Range to repeat from the listing below: the line containing "Gln56Gly + Lys99Glu" down to the line containing "Gly35His and Ala97Lys beside target Trp31.", both included. Copy it exactly, pictures excluded, and add nothing else.

-=-=-=-=-

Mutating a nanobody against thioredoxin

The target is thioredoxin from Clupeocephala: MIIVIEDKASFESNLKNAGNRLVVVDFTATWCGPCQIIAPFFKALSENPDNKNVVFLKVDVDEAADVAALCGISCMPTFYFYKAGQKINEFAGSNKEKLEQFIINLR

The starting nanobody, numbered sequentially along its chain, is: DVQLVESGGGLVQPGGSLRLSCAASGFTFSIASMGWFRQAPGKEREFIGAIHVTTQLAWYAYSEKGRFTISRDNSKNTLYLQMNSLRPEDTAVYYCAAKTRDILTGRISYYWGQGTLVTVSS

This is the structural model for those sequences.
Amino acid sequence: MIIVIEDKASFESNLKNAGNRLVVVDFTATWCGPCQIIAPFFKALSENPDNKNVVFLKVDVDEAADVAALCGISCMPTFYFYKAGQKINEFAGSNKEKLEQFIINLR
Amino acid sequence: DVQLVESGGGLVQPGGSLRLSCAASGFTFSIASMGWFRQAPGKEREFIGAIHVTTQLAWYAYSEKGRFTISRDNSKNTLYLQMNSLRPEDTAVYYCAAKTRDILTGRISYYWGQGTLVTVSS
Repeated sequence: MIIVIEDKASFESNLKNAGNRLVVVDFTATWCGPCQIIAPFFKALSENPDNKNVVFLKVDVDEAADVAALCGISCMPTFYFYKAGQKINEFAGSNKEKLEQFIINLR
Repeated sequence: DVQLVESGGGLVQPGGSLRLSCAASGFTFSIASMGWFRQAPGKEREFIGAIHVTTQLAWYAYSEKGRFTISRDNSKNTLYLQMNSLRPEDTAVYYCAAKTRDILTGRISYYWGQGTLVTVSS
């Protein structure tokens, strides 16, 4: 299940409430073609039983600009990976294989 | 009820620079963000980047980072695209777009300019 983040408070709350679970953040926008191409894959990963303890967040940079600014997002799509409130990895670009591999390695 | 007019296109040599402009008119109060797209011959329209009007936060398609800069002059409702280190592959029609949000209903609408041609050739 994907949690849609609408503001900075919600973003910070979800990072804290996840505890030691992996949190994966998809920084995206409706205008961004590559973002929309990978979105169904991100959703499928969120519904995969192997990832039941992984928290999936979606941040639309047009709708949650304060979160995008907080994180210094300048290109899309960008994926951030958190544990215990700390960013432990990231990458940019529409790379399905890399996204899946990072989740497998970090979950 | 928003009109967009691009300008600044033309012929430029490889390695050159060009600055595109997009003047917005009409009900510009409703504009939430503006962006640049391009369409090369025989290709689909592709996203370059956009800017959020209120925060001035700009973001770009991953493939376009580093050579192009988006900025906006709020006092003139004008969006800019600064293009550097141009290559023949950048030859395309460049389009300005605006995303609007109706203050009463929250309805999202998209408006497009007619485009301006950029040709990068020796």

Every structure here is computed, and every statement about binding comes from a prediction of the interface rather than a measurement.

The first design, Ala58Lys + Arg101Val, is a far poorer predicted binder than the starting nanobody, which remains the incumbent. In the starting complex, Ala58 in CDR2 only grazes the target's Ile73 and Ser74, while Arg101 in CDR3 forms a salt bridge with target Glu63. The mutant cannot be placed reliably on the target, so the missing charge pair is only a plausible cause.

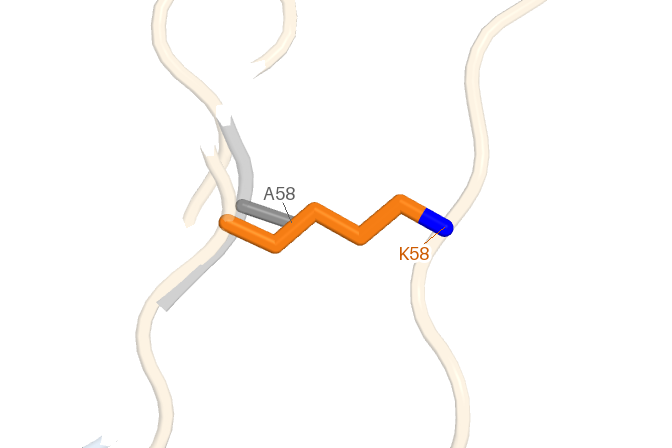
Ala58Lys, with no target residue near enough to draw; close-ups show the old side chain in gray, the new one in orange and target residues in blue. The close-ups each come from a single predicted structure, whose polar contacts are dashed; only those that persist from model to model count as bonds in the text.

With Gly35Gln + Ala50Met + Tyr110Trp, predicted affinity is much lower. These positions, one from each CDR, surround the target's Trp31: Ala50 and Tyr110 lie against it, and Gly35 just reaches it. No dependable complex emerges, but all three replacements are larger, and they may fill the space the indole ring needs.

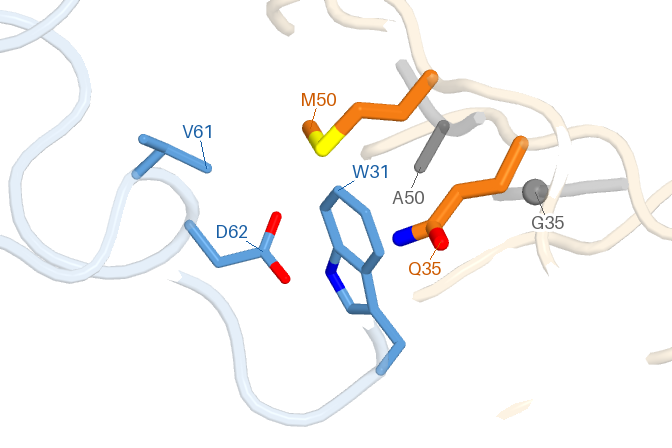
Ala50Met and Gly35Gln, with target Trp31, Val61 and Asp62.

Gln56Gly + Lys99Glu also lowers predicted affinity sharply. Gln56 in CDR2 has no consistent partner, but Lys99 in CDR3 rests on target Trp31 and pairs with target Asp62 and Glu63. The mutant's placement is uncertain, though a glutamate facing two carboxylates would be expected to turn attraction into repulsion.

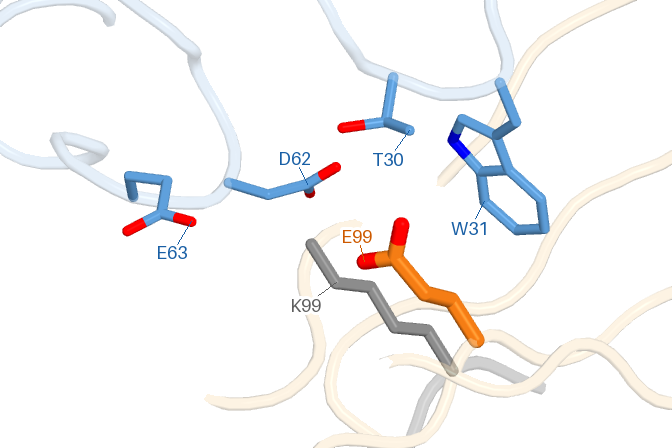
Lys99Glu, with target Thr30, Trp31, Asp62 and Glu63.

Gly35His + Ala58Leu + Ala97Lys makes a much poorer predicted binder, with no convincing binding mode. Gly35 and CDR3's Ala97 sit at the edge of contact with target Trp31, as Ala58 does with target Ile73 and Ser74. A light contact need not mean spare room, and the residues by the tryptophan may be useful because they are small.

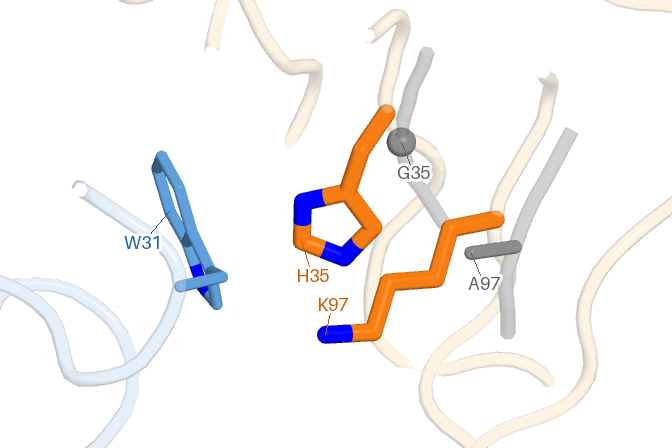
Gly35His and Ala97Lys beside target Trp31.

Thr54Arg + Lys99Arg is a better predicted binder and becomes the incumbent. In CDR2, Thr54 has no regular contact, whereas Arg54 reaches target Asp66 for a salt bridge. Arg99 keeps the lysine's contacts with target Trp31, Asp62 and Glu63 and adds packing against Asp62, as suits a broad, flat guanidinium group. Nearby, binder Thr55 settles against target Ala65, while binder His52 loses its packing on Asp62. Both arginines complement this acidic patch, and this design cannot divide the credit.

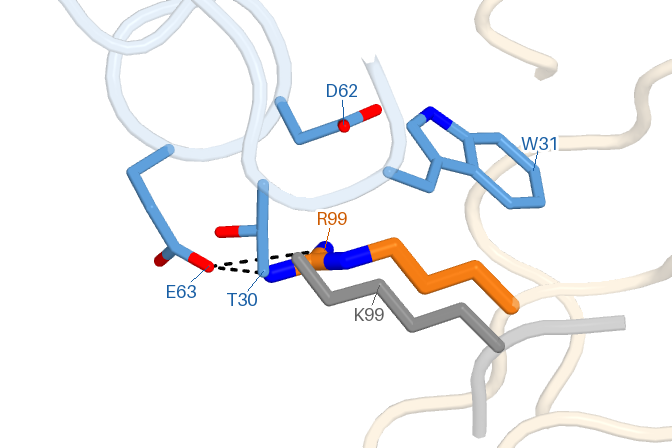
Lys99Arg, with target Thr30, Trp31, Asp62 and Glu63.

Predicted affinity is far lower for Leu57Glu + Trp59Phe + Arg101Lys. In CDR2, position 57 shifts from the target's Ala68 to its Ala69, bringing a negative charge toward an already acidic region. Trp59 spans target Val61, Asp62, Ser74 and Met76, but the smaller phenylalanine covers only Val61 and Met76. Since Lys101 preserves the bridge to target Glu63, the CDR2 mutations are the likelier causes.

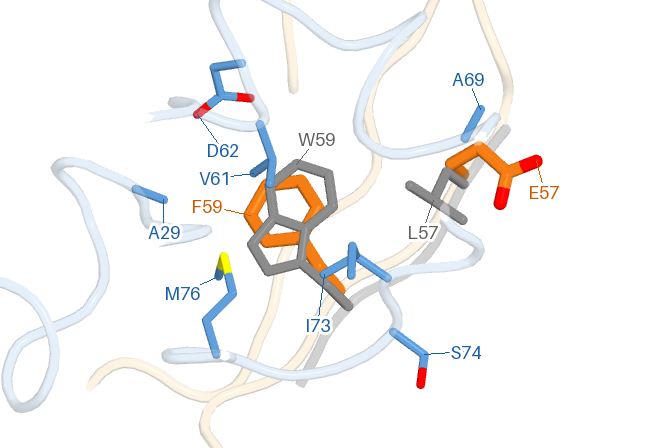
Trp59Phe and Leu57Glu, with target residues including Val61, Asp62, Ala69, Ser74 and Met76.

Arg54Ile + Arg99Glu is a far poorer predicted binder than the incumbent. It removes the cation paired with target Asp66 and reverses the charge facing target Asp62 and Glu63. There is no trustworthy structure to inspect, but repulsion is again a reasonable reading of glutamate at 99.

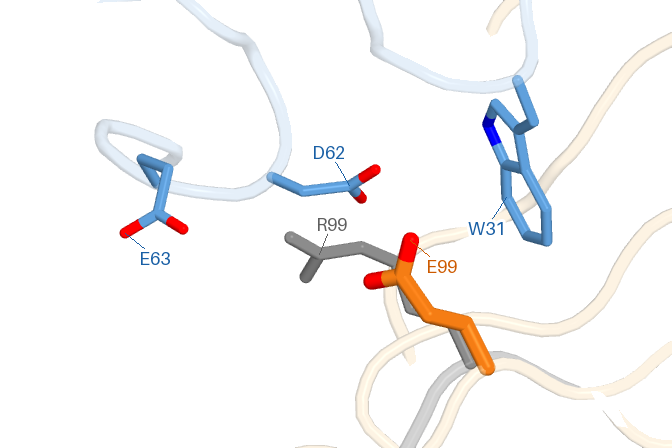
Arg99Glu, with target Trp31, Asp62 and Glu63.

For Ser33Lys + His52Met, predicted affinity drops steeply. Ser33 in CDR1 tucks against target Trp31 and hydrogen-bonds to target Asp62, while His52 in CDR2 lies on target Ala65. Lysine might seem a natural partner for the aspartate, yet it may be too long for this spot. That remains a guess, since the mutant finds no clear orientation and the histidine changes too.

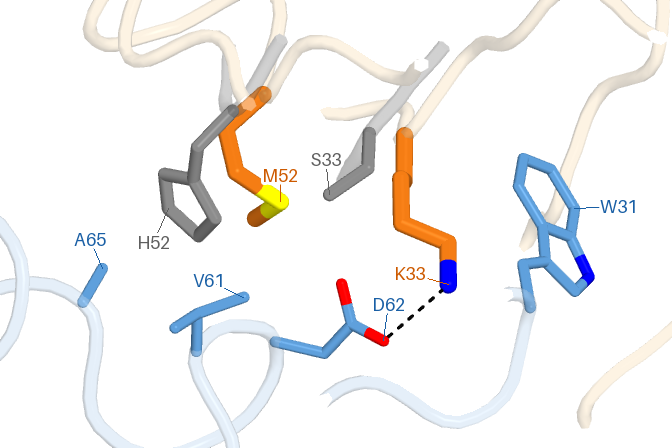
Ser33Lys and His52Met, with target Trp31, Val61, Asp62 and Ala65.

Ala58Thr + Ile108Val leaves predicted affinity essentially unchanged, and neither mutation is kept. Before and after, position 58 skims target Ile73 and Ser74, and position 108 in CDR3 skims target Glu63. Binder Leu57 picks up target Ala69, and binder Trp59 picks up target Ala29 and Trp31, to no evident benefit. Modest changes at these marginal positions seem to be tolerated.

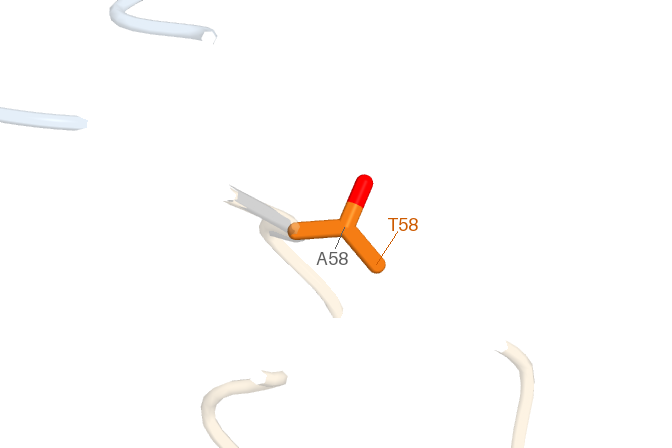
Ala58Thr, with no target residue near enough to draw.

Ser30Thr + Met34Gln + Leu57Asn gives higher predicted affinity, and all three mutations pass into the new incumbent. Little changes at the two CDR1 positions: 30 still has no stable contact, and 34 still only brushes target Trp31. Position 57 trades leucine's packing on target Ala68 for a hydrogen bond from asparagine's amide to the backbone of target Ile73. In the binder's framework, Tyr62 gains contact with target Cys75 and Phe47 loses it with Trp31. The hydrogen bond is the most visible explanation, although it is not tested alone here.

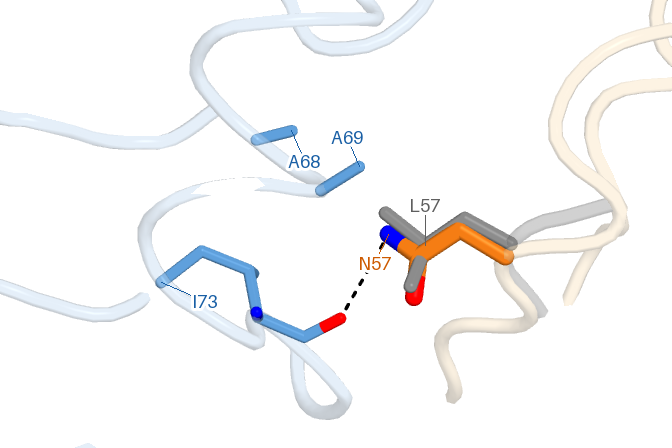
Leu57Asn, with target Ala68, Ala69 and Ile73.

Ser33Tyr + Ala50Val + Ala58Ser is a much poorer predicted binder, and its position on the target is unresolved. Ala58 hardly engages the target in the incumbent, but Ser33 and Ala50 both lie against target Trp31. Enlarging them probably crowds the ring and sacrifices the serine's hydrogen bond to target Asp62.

-=-=-=-=-

• RESPONSE BOX:
Gln56Gly + Lys99Glu also lowers predicted affinity sharply. Gln56 in CDR2 has no consistent partner, but Lys99 in CDR3 rests on target Trp31 and pairs with target Asp62 and Glu63. The mutant's placement is uncertain, though a glutamate facing two carboxylates would be expected to turn attraction into repulsion.

Lys99Glu, with target Thr30, Trp31, Asp62 and Glu63.

Gly35His + Ala58Leu + Ala97Lys makes a much poorer predicted binder, with no convincing binding mode. Gly35 and CDR3's Ala97 sit at the edge of contact with target Trp31, as Ala58 does with target Ile73 and Ser74. A light contact need not mean spare room, and the residues by the tryptophan may be useful because they are small.

Gly35His and Ala97Lys beside target Trp31.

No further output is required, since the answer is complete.